__What to do__.
Find the word "design" in the records and copy every line where it occurs.

__Records for this task__.
Content starts

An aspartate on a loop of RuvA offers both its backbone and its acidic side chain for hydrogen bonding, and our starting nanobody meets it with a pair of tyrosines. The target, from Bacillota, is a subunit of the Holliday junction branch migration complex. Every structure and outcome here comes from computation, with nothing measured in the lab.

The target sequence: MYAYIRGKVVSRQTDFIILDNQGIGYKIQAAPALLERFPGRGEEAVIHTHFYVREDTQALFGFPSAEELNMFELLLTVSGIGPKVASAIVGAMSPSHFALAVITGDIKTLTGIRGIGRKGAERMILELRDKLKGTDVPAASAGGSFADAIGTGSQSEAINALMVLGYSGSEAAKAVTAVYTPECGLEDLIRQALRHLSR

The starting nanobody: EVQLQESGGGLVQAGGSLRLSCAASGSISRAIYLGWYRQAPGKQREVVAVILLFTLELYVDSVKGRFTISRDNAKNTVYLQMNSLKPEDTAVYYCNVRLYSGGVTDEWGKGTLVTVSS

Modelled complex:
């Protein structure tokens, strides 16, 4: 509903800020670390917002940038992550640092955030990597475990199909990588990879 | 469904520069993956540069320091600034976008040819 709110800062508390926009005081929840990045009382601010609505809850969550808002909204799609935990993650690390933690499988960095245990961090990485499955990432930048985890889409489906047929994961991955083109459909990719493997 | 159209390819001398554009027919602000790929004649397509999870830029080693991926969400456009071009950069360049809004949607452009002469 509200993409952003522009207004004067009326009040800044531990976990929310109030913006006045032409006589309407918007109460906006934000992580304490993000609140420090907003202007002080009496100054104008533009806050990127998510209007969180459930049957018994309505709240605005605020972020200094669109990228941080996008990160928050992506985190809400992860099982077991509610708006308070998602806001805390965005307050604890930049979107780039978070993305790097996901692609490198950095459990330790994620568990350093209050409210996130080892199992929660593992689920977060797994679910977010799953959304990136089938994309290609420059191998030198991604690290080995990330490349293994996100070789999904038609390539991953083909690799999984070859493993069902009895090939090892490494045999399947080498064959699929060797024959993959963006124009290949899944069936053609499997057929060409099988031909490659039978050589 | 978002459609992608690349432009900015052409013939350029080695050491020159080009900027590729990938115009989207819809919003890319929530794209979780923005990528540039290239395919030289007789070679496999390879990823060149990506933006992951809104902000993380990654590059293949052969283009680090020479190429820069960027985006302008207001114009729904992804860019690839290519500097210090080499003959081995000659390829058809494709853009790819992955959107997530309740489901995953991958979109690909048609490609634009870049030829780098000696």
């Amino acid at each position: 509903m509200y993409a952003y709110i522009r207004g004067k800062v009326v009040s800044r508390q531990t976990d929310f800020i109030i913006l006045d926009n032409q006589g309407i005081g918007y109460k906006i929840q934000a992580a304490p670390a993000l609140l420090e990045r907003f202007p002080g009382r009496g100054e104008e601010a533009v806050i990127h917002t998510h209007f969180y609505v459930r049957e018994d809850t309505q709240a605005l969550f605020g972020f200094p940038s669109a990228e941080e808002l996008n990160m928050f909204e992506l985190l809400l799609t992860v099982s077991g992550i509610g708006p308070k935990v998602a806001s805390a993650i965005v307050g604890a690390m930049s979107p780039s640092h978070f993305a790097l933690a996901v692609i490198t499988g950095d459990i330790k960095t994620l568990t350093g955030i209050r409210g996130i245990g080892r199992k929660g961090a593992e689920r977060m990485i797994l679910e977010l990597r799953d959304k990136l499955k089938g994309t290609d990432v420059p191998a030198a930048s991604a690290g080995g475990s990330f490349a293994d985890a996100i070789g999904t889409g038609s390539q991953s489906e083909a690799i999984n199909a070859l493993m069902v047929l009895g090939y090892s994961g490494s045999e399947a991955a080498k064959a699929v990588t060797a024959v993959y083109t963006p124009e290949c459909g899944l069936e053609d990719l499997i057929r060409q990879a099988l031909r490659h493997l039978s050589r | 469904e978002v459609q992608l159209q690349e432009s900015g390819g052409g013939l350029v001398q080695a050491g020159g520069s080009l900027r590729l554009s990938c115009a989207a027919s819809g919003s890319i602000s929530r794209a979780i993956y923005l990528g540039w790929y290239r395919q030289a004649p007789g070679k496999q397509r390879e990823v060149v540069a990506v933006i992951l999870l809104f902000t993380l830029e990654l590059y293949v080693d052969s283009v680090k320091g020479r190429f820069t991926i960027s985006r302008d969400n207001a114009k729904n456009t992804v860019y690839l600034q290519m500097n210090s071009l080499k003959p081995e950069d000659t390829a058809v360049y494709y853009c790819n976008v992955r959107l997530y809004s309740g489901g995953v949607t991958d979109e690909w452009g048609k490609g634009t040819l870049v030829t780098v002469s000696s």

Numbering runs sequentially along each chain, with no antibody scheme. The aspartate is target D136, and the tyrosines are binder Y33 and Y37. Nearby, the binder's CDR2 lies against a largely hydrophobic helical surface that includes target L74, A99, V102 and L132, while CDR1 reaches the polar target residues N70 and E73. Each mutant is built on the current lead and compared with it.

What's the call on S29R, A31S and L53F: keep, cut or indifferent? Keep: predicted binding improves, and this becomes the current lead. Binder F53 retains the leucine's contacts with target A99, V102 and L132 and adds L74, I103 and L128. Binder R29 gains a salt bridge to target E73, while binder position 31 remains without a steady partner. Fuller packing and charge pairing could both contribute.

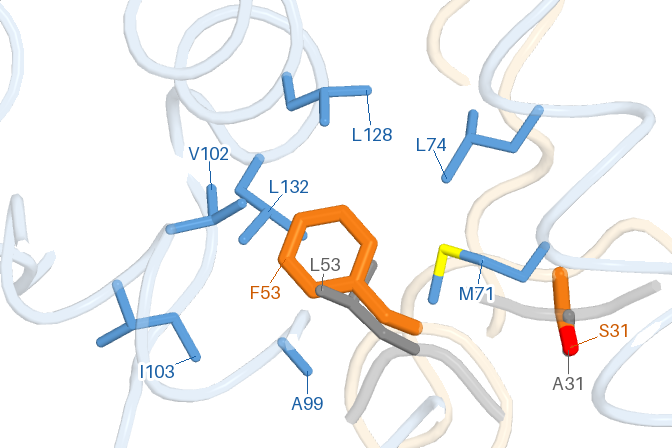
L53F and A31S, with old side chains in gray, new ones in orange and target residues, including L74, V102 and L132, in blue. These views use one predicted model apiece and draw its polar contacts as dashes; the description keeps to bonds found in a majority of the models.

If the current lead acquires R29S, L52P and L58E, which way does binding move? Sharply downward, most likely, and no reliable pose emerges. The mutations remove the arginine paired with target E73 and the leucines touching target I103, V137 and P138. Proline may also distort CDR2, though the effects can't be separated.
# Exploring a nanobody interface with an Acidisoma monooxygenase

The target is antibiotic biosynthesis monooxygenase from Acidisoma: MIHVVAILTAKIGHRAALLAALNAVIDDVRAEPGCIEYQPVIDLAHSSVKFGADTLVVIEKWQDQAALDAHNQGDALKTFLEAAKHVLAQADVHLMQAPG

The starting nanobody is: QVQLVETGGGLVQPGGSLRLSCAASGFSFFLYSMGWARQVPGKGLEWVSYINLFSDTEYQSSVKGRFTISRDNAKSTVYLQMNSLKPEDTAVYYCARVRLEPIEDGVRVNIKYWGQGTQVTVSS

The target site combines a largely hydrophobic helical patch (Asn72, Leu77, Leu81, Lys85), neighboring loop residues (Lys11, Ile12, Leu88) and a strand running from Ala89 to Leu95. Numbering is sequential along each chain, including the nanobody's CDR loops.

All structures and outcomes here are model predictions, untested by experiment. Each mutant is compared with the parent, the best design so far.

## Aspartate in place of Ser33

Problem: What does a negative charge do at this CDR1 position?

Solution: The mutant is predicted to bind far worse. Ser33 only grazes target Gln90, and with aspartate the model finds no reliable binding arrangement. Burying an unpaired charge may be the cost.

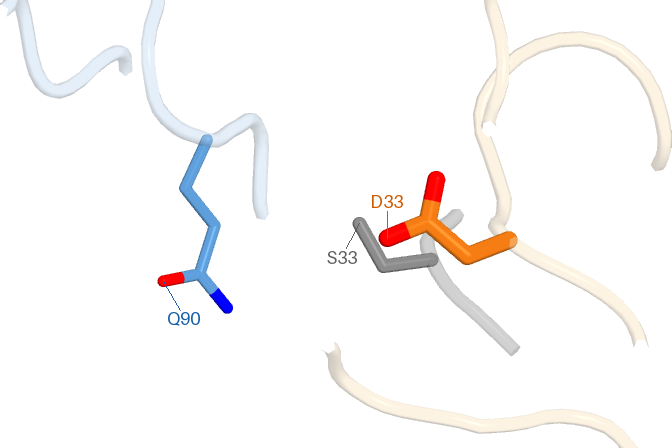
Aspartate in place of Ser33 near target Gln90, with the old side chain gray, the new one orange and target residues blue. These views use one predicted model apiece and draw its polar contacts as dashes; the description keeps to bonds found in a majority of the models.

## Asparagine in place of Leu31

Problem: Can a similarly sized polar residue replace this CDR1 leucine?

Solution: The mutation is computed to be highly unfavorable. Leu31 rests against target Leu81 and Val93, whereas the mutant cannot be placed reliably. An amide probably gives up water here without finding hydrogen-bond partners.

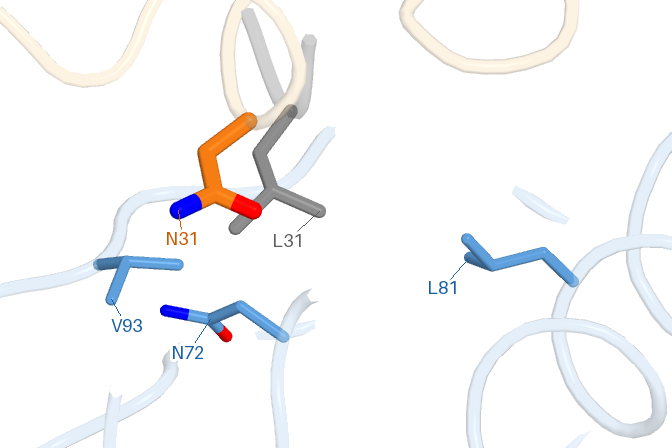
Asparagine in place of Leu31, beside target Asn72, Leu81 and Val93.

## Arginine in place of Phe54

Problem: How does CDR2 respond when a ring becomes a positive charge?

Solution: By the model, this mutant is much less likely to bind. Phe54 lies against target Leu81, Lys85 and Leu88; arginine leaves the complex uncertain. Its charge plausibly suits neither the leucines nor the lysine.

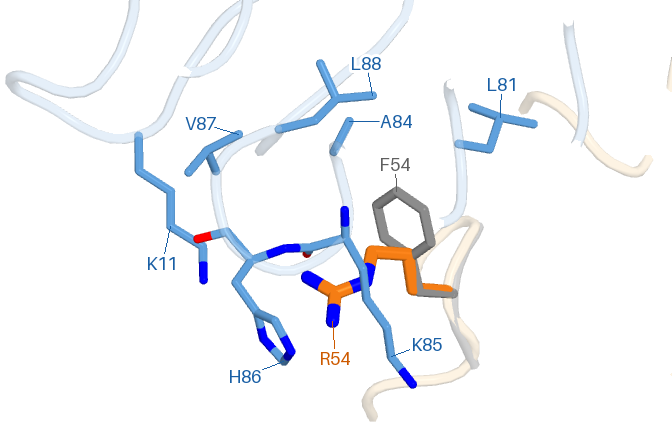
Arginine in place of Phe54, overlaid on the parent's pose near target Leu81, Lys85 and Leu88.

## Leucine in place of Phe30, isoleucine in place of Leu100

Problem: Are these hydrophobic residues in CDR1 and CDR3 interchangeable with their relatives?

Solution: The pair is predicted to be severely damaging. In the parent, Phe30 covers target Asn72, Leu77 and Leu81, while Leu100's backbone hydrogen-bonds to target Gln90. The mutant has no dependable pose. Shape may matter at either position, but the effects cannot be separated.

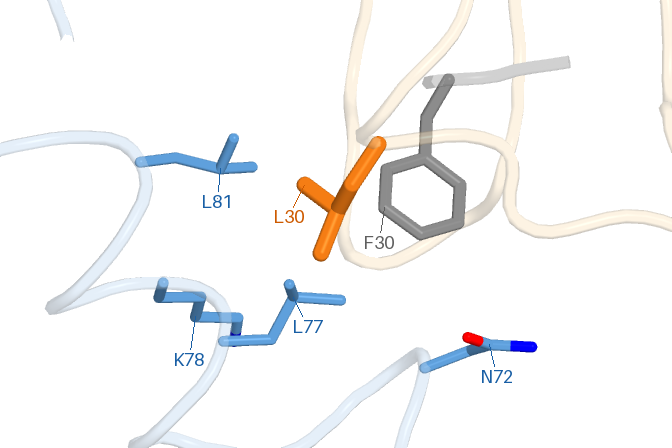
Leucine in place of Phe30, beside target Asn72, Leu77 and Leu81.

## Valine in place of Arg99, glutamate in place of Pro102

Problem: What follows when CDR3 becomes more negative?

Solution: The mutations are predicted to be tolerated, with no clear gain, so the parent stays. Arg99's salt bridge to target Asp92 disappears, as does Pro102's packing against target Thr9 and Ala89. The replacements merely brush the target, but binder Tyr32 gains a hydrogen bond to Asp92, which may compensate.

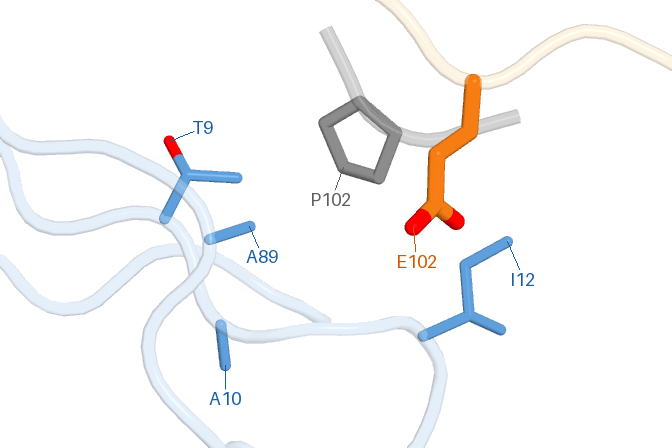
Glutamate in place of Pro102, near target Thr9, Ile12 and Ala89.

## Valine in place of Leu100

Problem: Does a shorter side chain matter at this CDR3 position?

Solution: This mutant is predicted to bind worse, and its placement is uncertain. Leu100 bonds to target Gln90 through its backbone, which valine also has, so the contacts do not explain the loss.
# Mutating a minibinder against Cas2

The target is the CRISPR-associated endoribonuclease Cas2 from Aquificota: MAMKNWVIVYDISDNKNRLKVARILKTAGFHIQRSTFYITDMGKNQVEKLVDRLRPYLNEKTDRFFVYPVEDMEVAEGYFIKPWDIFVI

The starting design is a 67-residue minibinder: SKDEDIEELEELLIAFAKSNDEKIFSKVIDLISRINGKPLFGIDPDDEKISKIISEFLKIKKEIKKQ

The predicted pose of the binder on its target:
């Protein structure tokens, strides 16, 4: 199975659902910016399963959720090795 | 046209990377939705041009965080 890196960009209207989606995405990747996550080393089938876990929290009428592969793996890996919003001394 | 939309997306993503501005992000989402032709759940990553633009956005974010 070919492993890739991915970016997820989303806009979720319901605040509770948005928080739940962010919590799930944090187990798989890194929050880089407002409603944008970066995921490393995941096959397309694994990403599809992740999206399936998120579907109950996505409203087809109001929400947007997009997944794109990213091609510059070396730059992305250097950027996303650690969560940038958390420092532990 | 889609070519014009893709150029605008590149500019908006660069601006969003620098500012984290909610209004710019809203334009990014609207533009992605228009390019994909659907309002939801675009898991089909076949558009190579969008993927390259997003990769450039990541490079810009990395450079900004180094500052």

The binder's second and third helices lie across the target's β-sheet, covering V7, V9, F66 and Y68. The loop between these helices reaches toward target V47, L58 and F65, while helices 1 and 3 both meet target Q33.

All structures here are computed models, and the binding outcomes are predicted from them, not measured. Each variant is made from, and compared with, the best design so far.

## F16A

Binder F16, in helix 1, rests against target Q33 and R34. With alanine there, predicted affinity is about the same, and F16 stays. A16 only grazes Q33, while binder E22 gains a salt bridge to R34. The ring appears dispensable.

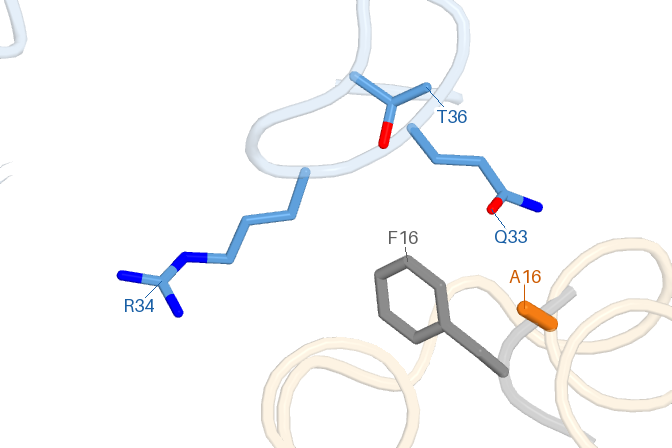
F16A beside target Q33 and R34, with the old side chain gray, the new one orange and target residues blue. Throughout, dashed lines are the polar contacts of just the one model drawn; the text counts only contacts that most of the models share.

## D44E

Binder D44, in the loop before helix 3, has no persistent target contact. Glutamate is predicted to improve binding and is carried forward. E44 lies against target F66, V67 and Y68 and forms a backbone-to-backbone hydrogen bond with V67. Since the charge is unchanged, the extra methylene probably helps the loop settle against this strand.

Content ends

__Expected output__.
All structures and outcomes here are model predictions, untested by experiment. Each mutant is compared with the parent, the best design so far.
The starting design is a 67-residue minibinder: SKDEDIEELEELLIAFAKSNDEKIFSKVIDLISRINGKPLFGIDPDDEKISKIISEFLKIKKEIKKQ
All structures here are computed models, and the binding outcomes are predicted from them, not measured. Each variant is made from, and compared with, the best design so far.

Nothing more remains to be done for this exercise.